Your instructions = Pictures aside, write every record out again word for word.

Collection entries =
▬▬▬▬▬▬
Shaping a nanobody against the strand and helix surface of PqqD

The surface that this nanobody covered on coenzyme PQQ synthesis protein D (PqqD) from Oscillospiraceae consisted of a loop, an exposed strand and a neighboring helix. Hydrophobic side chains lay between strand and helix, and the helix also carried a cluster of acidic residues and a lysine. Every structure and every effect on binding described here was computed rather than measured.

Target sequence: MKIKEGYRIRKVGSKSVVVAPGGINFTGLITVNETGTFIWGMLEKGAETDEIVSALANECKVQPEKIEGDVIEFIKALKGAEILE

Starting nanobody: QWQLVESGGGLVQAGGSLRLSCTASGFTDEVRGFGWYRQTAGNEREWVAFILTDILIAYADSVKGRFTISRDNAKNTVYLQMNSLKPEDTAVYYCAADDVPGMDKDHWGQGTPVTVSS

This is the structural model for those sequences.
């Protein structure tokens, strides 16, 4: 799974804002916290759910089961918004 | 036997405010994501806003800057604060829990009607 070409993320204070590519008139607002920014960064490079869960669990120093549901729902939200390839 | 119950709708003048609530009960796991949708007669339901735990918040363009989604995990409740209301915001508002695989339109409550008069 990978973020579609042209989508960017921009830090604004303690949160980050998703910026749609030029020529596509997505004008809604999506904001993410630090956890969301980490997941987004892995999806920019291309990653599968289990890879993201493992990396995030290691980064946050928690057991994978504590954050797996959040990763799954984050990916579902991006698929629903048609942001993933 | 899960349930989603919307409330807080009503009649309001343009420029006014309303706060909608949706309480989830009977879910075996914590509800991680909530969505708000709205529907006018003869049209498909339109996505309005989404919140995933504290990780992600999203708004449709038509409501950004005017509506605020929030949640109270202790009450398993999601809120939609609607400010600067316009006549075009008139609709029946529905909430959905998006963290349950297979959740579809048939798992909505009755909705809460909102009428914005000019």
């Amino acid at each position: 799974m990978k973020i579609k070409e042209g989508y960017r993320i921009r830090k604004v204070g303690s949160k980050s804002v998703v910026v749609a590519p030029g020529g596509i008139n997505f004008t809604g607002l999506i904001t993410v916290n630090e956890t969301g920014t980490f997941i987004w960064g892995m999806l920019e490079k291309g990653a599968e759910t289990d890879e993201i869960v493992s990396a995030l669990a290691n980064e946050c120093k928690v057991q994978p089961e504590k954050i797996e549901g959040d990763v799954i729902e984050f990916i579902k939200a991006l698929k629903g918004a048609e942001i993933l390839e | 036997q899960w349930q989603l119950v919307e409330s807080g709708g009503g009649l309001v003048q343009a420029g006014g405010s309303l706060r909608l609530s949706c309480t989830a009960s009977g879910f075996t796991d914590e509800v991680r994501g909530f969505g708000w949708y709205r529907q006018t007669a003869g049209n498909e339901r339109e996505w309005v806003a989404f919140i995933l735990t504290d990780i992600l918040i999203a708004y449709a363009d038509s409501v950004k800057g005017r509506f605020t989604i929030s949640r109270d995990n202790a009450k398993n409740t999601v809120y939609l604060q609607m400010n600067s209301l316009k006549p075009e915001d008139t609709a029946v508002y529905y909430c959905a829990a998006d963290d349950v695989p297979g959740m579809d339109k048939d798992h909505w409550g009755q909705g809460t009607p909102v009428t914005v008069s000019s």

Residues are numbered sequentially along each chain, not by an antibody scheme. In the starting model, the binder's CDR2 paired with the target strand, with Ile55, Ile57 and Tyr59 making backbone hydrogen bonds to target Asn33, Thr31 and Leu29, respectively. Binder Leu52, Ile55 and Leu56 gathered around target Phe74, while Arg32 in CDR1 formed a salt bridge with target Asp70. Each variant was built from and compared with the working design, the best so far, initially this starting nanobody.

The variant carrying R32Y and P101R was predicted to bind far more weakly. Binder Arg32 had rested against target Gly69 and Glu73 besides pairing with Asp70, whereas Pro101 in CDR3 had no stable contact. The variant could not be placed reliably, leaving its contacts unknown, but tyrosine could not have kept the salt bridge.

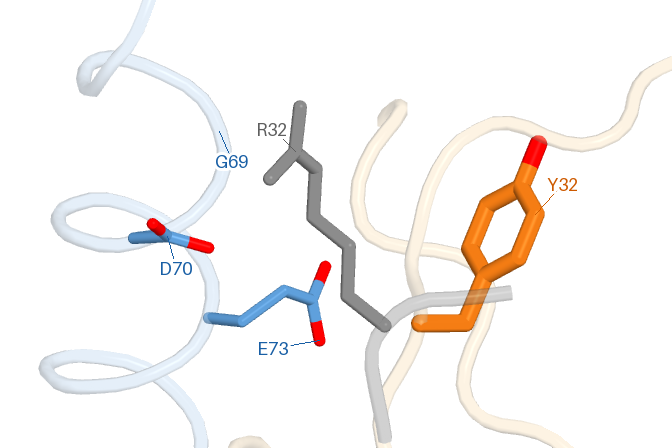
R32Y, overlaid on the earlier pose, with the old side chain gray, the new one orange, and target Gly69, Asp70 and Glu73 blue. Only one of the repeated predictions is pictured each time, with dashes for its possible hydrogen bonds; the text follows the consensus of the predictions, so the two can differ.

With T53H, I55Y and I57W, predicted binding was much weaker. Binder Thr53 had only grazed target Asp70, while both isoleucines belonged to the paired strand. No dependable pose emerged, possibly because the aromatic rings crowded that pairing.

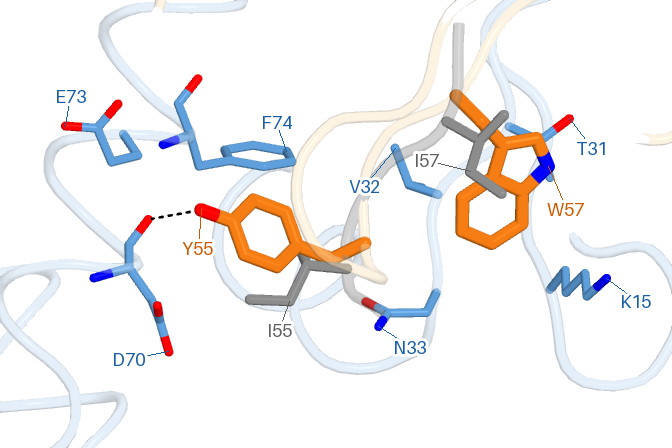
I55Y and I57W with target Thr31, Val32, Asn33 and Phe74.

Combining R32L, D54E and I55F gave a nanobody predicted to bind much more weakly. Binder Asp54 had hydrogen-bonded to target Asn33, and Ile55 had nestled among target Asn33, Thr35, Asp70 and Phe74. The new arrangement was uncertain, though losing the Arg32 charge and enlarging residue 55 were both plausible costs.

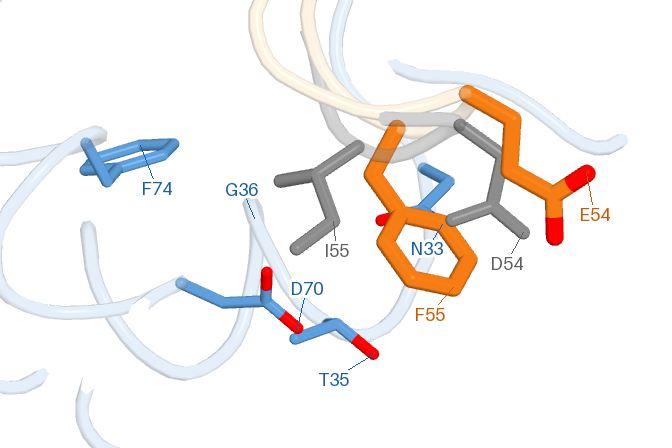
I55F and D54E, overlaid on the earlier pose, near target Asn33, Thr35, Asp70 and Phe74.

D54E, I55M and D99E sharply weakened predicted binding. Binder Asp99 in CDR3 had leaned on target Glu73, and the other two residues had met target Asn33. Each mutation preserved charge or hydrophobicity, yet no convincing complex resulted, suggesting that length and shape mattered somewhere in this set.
▬▬▬▬▬▬
Response to this task =
Shaping a nanobody against the strand and helix surface of PqqD

The surface that this nanobody covered on coenzyme PQQ synthesis protein D (PqqD) from Oscillospiraceae consisted of a loop, an exposed strand and a neighboring helix. Hydrophobic side chains lay between strand and helix, and the helix also carried a cluster of acidic residues and a lysine. Every structure and every effect on binding described here was computed rather than measured.

Target sequence: MKIKEGYRIRKVGSKSVVVAPGGINFTGLITVNETGTFIWGMLEKGAETDEIVSALANECKVQPEKIEGDVIEFIKALKGAEILE

Starting nanobody: QWQLVESGGGLVQAGGSLRLSCTASGFTDEVRGFGWYRQTAGNEREWVAFILTDILIAYADSVKGRFTISRDNAKNTVYLQMNSLKPEDTAVYYCAADDVPGMDKDHWGQGTPVTVSS

This is the structural model for those sequences.
């Protein structure tokens, strides 16, 4: 799974804002916290759910089961918004 | 036997405010994501806003800057604060829990009607 070409993320204070590519008139607002920014960064490079869960669990120093549901729902939200390839 | 119950709708003048609530009960796991949708007669339901735990918040363009989604995990409740209301915001508002695989339109409550008069 990978973020579609042209989508960017921009830090604004303690949160980050998703910026749609030029020529596509997505004008809604999506904001993410630090956890969301980490997941987004892995999806920019291309990653599968289990890879993201493992990396995030290691980064946050928690057991994978504590954050797996959040990763799954984050990916579902991006698929629903048609942001993933 | 899960349930989603919307409330807080009503009649309001343009420029006014309303706060909608949706309480989830009977879910075996914590509800991680909530969505708000709205529907006018003869049209498909339109996505309005989404919140995933504290990780992600999203708004449709038509409501950004005017509506605020929030949640109270202790009450398993999601809120939609609607400010600067316009006549075009008139609709029946529905909430959905998006963290349950297979959740579809048939798992909505009755909705809460909102009428914005000019």
């Amino acid at each position: 799974m990978k973020i579609k070409e042209g989508y960017r993320i921009r830090k604004v204070g303690s949160k980050s804002v998703v910026v749609a590519p030029g020529g596509i008139n997505f004008t809604g607002l999506i904001t993410v916290n630090e956890t969301g920014t980490f997941i987004w960064g892995m999806l920019e490079k291309g990653a599968e759910t289990d890879e993201i869960v493992s990396a995030l669990a290691n980064e946050c120093k928690v057991q994978p089961e504590k954050i797996e549901g959040d990763v799954i729902e984050f990916i579902k939200a991006l698929k629903g918004a048609e942001i993933l390839e | 036997q899960w349930q989603l119950v919307e409330s807080g709708g009503g009649l309001v003048q343009a420029g006014g405010s309303l706060r909608l609530s949706c309480t989830a009960s009977g879910f075996t796991d914590e509800v991680r994501g909530f969505g708000w949708y709205r529907q006018t007669a003869g049209n498909e339901r339109e996505w309005v806003a989404f919140i995933l735990t504290d990780i992600l918040i999203a708004y449709a363009d038509s409501v950004k800057g005017r509506f605020t989604i929030s949640r109270d995990n202790a009450k398993n409740t999601v809120y939609l604060q609607m400010n600067s209301l316009k006549p075009e915001d008139t609709a029946v508002y529905y909430c959905a829990a998006d963290d349950v695989p297979g959740m579809d339109k048939d798992h909505w409550g009755q909705g809460t009607p909102v009428t914005v008069s000019s």

Residues are numbered sequentially along each chain, not by an antibody scheme. In the starting model, the binder's CDR2 paired with the target strand, with Ile55, Ile57 and Tyr59 making backbone hydrogen bonds to target Asn33, Thr31 and Leu29, respectively. Binder Leu52, Ile55 and Leu56 gathered around target Phe74, while Arg32 in CDR1 formed a salt bridge with target Asp70. Each variant was built from and compared with the working design, the best so far, initially this starting nanobody.

The variant carrying R32Y and P101R was predicted to bind far more weakly. Binder Arg32 had rested against target Gly69 and Glu73 besides pairing with Asp70, whereas Pro101 in CDR3 had no stable contact. The variant could not be placed reliably, leaving its contacts unknown, but tyrosine could not have kept the salt bridge.

R32Y, overlaid on the earlier pose, with the old side chain gray, the new one orange, and target Gly69, Asp70 and Glu73 blue. Only one of the repeated predictions is pictured each time, with dashes for its possible hydrogen bonds; the text follows the consensus of the predictions, so the two can differ.

With T53H, I55Y and I57W, predicted binding was much weaker. Binder Thr53 had only grazed target Asp70, while both isoleucines belonged to the paired strand. No dependable pose emerged, possibly because the aromatic rings crowded that pairing.

I55Y and I57W with target Thr31, Val32, Asn33 and Phe74.

Combining R32L, D54E and I55F gave a nanobody predicted to bind much more weakly. Binder Asp54 had hydrogen-bonded to target Asn33, and Ile55 had nestled among target Asn33, Thr35, Asp70 and Phe74. The new arrangement was uncertain, though losing the Arg32 charge and enlarging residue 55 were both plausible costs.

I55F and D54E, overlaid on the earlier pose, near target Asn33, Thr35, Asp70 and Phe74.

D54E, I55M and D99E sharply weakened predicted binding. Binder Asp99 in CDR3 had leaned on target Glu73, and the other two residues had met target Asn33. Each mutation preserved charge or hydrophobicity, yet no convincing complex resulted, suggesting that length and shape mattered somewhere in this set.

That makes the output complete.